Boeing said that airplane financing globally is experiencing a rare balance among primary delivery financing sources – leasing companies, commercial banks, the capital markets, export credit agency (ECA) support and private equity and hedge funds among them – as global 2014 deliveries head toward an expected roughly $112 billion total.
"The new global agreement governing export financing is working. We're seeing balance between ECA and commercial market support. We have a strong presence by new players in the marketplace coming from the capital markets, growth in private placement transactions and new leasing firms coming into the space," Myers said.
Boeing noted that the overall healthy new-aircraft financing market encompasses well known financing sources and smaller regional commercial institutions, many entering aircraft financing for the first time.
"We're seeing growth in Japan, Russia, China and Latin America. In the Middle East, for example, 65 percent of Boeing's deliveries are now being financing by local Middle East banks," Myer said. "It reflects a remarkable global diversification that would not be possible if the markets didn't have a fundamental belief in the strength of the air-travel market and the product value of new, fuel-efficient airplanes as fuel prices remain high."

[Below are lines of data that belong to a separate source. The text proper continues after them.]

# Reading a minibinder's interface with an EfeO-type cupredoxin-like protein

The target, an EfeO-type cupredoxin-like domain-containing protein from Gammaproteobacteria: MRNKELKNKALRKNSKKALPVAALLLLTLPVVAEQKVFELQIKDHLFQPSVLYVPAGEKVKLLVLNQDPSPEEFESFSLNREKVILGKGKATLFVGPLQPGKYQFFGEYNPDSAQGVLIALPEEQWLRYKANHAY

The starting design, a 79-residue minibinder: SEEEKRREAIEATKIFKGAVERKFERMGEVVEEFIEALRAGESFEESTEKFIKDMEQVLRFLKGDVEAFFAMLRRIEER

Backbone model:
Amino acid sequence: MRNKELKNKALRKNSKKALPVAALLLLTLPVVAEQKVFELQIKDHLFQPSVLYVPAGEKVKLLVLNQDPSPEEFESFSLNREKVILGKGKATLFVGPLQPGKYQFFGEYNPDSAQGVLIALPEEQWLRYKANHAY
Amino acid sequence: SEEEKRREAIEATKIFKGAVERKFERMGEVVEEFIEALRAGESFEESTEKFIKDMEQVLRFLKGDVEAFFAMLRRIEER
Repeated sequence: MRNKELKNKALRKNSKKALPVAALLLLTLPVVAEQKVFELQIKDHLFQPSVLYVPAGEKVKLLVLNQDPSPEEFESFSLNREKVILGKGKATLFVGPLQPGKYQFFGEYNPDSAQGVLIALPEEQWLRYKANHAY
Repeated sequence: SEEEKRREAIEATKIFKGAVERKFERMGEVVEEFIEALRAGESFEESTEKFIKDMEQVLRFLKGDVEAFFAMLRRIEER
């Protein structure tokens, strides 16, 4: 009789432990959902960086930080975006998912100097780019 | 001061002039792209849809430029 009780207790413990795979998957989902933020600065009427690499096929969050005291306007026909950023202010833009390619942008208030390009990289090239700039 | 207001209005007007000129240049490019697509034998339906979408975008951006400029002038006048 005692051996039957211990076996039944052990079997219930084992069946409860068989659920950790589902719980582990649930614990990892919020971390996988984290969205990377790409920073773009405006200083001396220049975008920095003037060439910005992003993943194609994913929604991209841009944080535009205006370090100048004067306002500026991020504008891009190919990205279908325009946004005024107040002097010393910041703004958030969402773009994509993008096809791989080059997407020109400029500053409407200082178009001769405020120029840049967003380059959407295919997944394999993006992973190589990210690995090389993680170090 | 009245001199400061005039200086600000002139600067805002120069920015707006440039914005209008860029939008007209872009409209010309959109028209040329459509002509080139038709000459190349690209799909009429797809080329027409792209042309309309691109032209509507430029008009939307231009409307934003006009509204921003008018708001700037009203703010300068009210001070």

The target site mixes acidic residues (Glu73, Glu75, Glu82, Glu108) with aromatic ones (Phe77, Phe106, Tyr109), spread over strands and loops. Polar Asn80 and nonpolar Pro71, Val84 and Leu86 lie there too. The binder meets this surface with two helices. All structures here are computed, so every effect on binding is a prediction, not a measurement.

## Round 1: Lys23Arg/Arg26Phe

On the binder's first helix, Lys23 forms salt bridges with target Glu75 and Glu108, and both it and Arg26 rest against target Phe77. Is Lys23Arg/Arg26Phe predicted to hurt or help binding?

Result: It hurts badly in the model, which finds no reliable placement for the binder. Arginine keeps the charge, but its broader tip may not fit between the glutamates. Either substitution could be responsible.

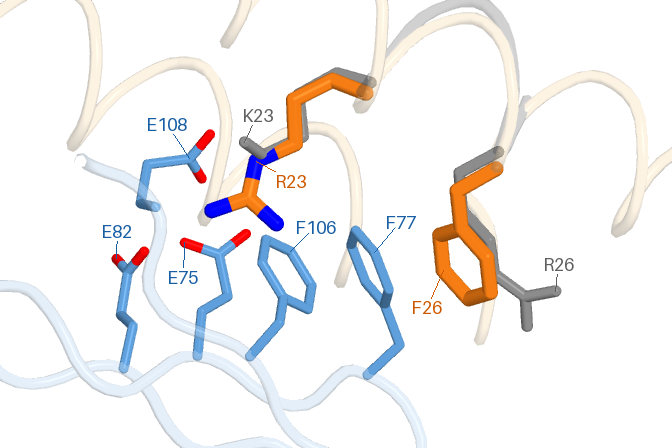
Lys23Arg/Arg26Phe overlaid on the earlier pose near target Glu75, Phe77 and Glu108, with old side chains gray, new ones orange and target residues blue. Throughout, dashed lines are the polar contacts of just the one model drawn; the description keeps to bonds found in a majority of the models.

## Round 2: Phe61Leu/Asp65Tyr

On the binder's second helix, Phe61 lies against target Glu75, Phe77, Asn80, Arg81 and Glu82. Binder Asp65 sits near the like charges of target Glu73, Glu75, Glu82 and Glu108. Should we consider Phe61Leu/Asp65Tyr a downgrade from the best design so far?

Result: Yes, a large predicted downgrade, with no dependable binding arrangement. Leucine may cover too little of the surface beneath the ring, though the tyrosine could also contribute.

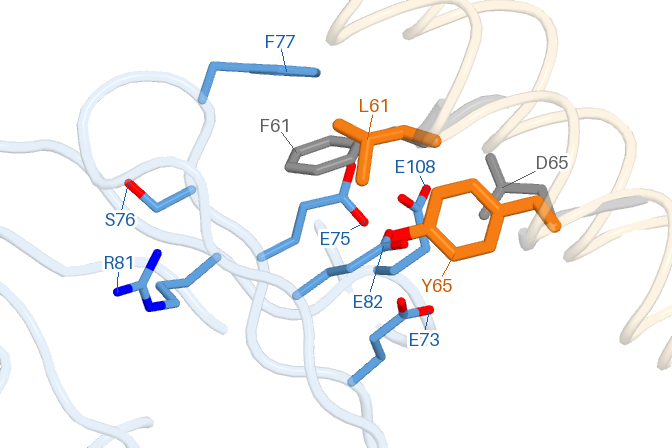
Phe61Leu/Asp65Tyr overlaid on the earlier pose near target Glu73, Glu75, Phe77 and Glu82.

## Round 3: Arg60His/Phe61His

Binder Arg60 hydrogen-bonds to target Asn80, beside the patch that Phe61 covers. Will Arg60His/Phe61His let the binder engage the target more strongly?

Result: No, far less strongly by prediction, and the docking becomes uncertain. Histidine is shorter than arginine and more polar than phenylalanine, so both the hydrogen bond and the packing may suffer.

Speaking to the aircraft trading audience, Boeing shared its latest analysis on why used-aircraft financing has seen higher pricing than for new deliveries.
"There seems to good reason behind the softness. The key drivers are fuel prices, interest rates, environmental factors and market trends. The market has put a premium on new-airplane financing costs versus the secondary market. Intuitively the market is readjusting by valuing newness more and starting to rationalize pricing to help create a balanced reality as we move ahead," Myers said.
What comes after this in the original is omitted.